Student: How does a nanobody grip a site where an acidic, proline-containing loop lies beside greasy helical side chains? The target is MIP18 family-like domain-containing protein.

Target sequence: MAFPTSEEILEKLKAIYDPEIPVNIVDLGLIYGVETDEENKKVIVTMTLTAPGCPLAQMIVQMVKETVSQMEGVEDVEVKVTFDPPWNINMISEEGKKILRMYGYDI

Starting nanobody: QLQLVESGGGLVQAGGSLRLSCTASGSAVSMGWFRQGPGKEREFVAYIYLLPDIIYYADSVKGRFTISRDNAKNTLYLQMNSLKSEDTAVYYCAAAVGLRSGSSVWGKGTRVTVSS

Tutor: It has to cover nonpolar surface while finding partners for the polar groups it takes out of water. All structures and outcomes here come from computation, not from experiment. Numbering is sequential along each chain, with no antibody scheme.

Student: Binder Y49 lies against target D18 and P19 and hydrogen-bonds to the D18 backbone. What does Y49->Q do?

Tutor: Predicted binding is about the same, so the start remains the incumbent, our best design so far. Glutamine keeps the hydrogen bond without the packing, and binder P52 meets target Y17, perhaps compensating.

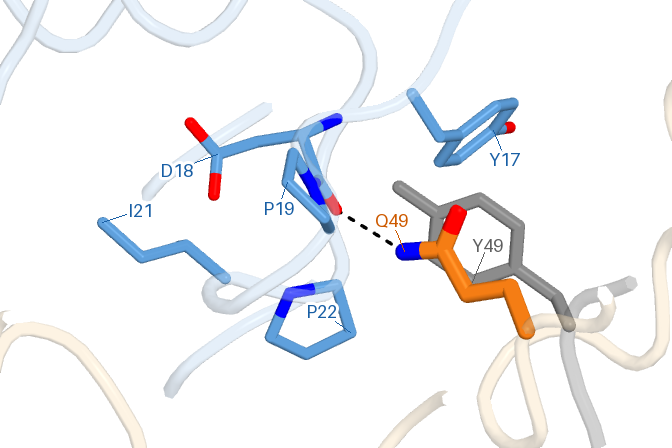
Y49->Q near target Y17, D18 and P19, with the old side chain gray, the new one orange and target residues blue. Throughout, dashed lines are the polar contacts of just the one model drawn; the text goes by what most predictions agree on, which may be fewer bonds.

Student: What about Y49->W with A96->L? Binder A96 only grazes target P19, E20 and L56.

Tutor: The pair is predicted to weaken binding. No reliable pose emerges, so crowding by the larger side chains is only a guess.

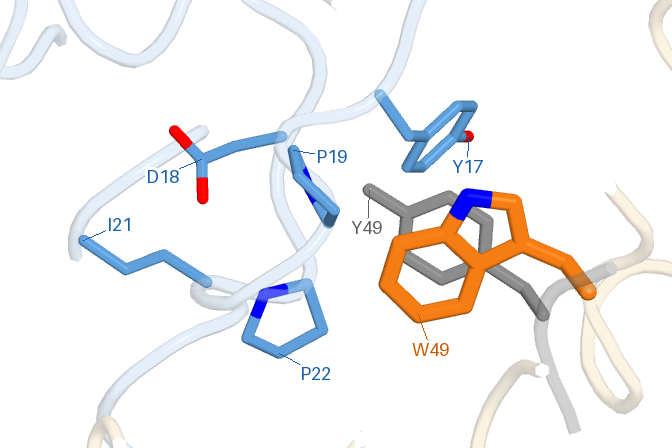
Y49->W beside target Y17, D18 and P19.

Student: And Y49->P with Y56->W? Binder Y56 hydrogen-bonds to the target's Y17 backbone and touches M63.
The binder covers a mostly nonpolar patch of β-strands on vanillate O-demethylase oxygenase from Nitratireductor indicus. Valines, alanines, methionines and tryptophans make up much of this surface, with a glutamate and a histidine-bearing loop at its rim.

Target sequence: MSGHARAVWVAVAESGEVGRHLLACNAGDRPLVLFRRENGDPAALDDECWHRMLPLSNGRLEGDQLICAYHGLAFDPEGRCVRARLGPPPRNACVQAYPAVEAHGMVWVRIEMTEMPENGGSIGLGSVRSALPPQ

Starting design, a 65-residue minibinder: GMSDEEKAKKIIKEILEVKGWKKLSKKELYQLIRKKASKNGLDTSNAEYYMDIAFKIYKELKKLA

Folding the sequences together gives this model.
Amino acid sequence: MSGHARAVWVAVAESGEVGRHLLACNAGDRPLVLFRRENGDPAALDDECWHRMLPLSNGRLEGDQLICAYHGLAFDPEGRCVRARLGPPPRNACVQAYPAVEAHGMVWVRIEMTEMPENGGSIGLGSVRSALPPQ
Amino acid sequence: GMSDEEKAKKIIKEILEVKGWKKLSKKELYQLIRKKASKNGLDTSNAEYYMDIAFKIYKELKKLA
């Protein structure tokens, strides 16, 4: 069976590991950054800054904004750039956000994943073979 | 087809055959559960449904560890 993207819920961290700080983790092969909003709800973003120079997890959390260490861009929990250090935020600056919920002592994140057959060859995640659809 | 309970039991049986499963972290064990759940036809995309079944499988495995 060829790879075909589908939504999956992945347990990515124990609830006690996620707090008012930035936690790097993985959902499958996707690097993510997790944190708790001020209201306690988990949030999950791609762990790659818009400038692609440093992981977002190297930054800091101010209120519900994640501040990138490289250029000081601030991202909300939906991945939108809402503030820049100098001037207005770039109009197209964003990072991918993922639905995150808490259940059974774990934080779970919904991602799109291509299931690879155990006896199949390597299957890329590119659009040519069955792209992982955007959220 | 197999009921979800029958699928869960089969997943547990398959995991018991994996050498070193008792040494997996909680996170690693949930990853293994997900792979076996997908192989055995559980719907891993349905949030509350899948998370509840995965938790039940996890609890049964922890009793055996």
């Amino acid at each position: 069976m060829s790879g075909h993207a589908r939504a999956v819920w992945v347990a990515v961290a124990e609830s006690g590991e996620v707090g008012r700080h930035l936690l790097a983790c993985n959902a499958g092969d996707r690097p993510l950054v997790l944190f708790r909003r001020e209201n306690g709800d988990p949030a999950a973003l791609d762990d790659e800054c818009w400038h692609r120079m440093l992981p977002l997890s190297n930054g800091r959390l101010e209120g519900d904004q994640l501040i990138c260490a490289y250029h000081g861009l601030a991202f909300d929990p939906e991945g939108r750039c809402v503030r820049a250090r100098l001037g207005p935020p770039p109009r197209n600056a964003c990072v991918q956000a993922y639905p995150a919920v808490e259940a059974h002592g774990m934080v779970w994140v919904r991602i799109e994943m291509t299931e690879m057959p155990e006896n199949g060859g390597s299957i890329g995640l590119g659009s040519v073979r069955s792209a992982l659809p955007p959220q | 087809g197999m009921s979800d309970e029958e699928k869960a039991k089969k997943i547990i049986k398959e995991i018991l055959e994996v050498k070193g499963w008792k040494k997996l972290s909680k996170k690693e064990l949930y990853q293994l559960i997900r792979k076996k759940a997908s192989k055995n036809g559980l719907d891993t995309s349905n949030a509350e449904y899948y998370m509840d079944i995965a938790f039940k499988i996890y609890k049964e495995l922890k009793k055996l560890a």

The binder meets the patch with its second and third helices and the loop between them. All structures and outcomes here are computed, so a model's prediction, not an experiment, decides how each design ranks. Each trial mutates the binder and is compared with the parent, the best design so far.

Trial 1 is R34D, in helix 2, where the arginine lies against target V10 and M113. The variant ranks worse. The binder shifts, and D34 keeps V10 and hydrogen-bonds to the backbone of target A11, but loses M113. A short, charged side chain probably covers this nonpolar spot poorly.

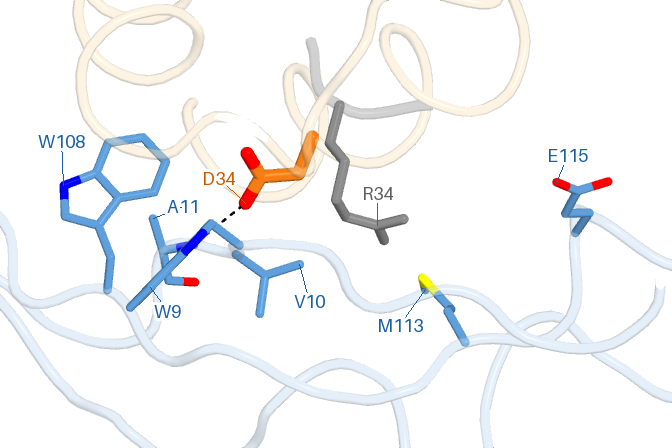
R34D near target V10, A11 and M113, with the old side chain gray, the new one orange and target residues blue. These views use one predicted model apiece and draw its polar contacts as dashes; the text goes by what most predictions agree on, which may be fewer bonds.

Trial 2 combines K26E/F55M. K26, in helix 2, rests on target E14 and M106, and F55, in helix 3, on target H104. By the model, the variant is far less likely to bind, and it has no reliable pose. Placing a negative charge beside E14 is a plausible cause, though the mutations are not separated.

_ _ _ _ _

Which lines contain "chains"? Copy each of them from the listing.

**Exercise answer**:
Student: How does a nanobody grip a site where an acidic, proline-containing loop lies beside greasy helical side chains? The target is MIP18 family-like domain-containing protein.
Tutor: The pair is predicted to weaken binding. No reliable pose emerges, so crowding by the larger side chains is only a guess.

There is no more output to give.